## WHAT YOU ARE ASKED TO DO
Reproduce, unchanged, the lines between the one holding "With R59V, R101K" and the last line of the records, including both ends, but no pictures.

Source data

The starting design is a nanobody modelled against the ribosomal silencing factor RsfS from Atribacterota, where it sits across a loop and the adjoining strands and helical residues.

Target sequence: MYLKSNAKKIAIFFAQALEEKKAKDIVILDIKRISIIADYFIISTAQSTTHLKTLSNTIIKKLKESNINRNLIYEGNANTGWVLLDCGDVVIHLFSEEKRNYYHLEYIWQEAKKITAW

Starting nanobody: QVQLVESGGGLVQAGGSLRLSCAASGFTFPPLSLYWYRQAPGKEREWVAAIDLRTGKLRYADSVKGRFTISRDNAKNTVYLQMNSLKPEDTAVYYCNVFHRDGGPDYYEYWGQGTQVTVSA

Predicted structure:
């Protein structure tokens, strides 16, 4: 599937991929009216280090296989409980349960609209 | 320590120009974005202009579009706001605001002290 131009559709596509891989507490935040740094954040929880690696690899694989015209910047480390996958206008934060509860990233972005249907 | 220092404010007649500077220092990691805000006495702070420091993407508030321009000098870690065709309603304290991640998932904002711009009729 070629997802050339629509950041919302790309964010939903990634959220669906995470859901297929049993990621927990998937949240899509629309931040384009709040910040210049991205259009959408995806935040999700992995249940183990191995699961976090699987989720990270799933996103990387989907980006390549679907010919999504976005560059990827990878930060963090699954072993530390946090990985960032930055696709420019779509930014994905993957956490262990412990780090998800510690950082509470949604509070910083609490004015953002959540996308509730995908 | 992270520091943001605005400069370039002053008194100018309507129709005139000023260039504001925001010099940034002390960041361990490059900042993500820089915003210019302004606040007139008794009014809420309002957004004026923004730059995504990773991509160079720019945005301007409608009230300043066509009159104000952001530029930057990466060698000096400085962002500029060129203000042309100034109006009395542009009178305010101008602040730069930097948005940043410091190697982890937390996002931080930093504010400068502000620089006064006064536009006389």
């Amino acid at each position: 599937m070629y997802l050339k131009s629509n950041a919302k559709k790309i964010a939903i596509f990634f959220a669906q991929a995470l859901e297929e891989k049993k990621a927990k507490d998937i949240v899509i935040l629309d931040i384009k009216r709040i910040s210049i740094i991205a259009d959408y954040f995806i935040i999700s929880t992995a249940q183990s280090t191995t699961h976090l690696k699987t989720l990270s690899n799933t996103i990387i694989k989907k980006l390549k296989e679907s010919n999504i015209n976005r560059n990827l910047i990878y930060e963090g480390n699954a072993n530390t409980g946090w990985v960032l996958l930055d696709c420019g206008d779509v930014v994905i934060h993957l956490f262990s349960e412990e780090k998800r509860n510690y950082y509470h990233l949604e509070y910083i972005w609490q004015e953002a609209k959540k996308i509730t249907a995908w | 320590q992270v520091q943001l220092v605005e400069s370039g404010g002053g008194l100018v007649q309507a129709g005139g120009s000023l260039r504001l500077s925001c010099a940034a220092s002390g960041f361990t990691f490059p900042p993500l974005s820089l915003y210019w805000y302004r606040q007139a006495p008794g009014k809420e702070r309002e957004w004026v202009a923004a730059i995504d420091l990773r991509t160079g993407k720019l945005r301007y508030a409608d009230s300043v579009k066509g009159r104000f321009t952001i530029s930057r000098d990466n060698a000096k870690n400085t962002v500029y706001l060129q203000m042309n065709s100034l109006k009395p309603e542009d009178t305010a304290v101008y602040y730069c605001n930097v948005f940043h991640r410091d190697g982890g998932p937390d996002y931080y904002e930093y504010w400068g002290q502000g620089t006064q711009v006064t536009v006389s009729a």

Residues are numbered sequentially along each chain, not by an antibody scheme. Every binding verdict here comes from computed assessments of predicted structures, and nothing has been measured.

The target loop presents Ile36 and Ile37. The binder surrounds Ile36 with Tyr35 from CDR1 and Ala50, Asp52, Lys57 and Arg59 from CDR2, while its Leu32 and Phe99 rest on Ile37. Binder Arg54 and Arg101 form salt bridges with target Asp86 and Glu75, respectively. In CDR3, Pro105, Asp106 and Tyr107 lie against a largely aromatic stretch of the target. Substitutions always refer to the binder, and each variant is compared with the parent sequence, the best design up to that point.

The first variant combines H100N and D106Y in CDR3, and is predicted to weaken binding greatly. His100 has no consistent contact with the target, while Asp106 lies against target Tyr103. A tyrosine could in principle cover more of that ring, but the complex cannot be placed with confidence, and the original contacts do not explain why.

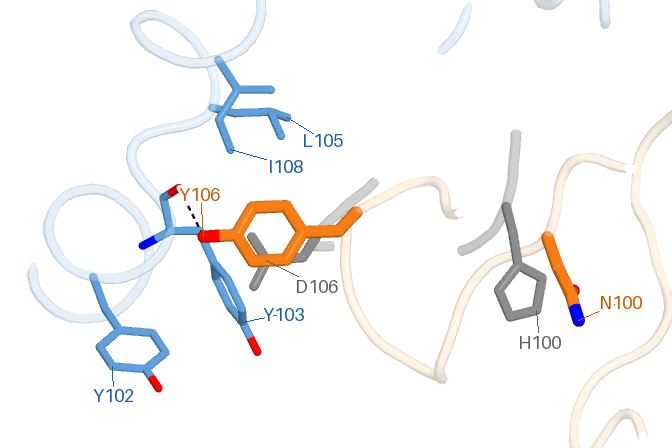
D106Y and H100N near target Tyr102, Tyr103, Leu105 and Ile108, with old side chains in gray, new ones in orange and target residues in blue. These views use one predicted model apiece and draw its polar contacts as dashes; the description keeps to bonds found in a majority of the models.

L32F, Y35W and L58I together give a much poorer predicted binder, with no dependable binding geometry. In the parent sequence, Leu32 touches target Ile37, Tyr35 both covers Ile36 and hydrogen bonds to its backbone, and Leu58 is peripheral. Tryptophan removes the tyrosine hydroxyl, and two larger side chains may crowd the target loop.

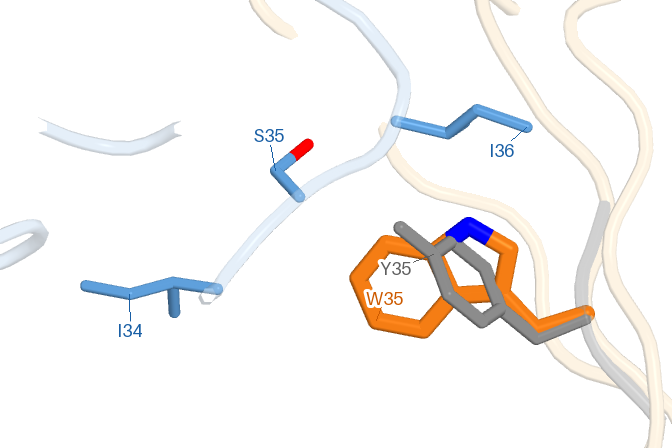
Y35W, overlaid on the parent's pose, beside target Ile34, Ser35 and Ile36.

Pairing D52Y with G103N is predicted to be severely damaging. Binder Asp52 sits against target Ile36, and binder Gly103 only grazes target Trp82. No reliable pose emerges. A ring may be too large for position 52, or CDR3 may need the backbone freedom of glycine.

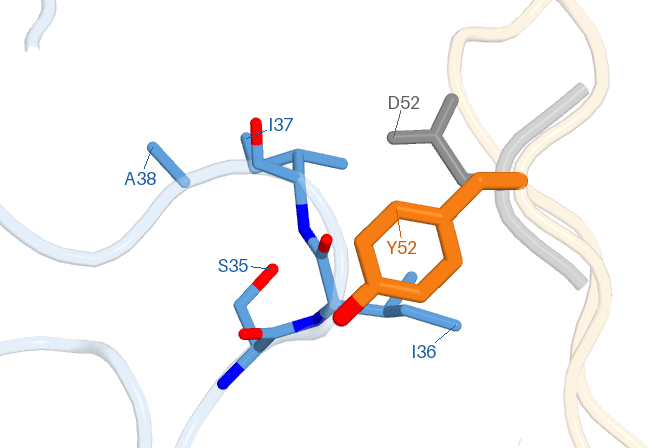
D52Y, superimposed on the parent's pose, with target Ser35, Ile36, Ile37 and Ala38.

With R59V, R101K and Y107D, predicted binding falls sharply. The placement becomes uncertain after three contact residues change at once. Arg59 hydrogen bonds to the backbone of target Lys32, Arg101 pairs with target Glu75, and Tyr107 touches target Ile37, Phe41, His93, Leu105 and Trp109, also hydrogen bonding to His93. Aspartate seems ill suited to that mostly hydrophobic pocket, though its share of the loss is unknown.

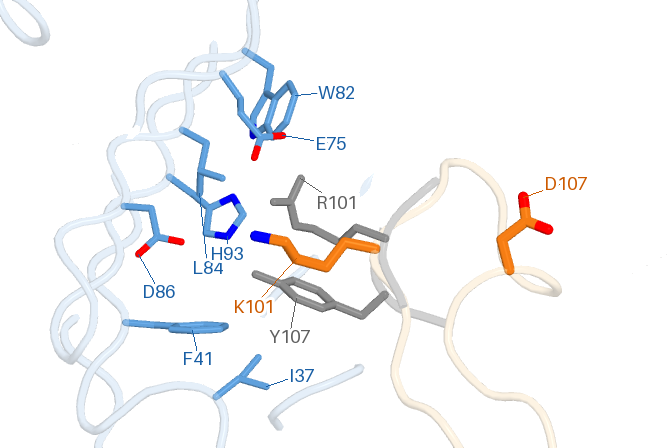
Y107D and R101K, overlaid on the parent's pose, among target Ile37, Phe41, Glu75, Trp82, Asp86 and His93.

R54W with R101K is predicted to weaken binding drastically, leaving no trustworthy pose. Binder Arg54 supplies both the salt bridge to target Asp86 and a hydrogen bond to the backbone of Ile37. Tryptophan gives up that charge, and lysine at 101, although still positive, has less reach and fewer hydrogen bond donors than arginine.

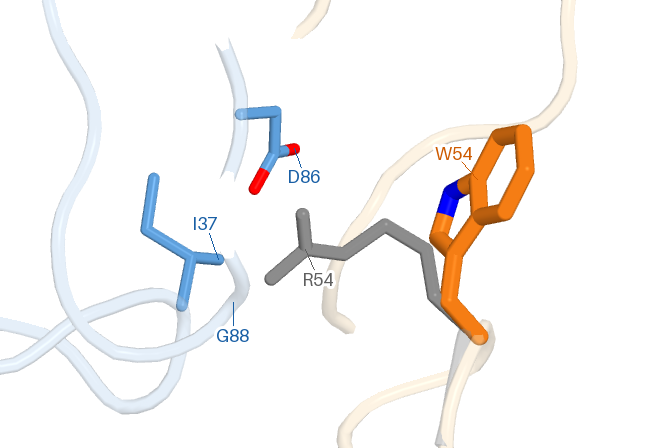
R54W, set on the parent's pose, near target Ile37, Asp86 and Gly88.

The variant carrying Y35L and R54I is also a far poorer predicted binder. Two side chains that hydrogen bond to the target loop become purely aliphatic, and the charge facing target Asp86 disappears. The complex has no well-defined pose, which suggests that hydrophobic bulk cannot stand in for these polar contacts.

## ANSWER BOX
With R59V, R101K and Y107D, predicted binding falls sharply. The placement becomes uncertain after three contact residues change at once. Arg59 hydrogen bonds to the backbone of target Lys32, Arg101 pairs with target Glu75, and Tyr107 touches target Ile37, Phe41, His93, Leu105 and Trp109, also hydrogen bonding to His93. Aspartate seems ill suited to that mostly hydrophobic pocket, though its share of the loss is unknown.

Y107D and R101K, overlaid on the parent's pose, among target Ile37, Phe41, Glu75, Trp82, Asp86 and His93.

R54W with R101K is predicted to weaken binding drastically, leaving no trustworthy pose. Binder Arg54 supplies both the salt bridge to target Asp86 and a hydrogen bond to the backbone of Ile37. Tryptophan gives up that charge, and lysine at 101, although still positive, has less reach and fewer hydrogen bond donors than arginine.

R54W, set on the parent's pose, near target Ile37, Asp86 and Gly88.

The variant carrying Y35L and R54I is also a far poorer predicted binder. Two side chains that hydrogen bond to the target loop become purely aliphatic, and the charge facing target Asp86 disappears. The complex has no well-defined pose, which suggests that hydrophobic bulk cannot stand in for these polar contacts.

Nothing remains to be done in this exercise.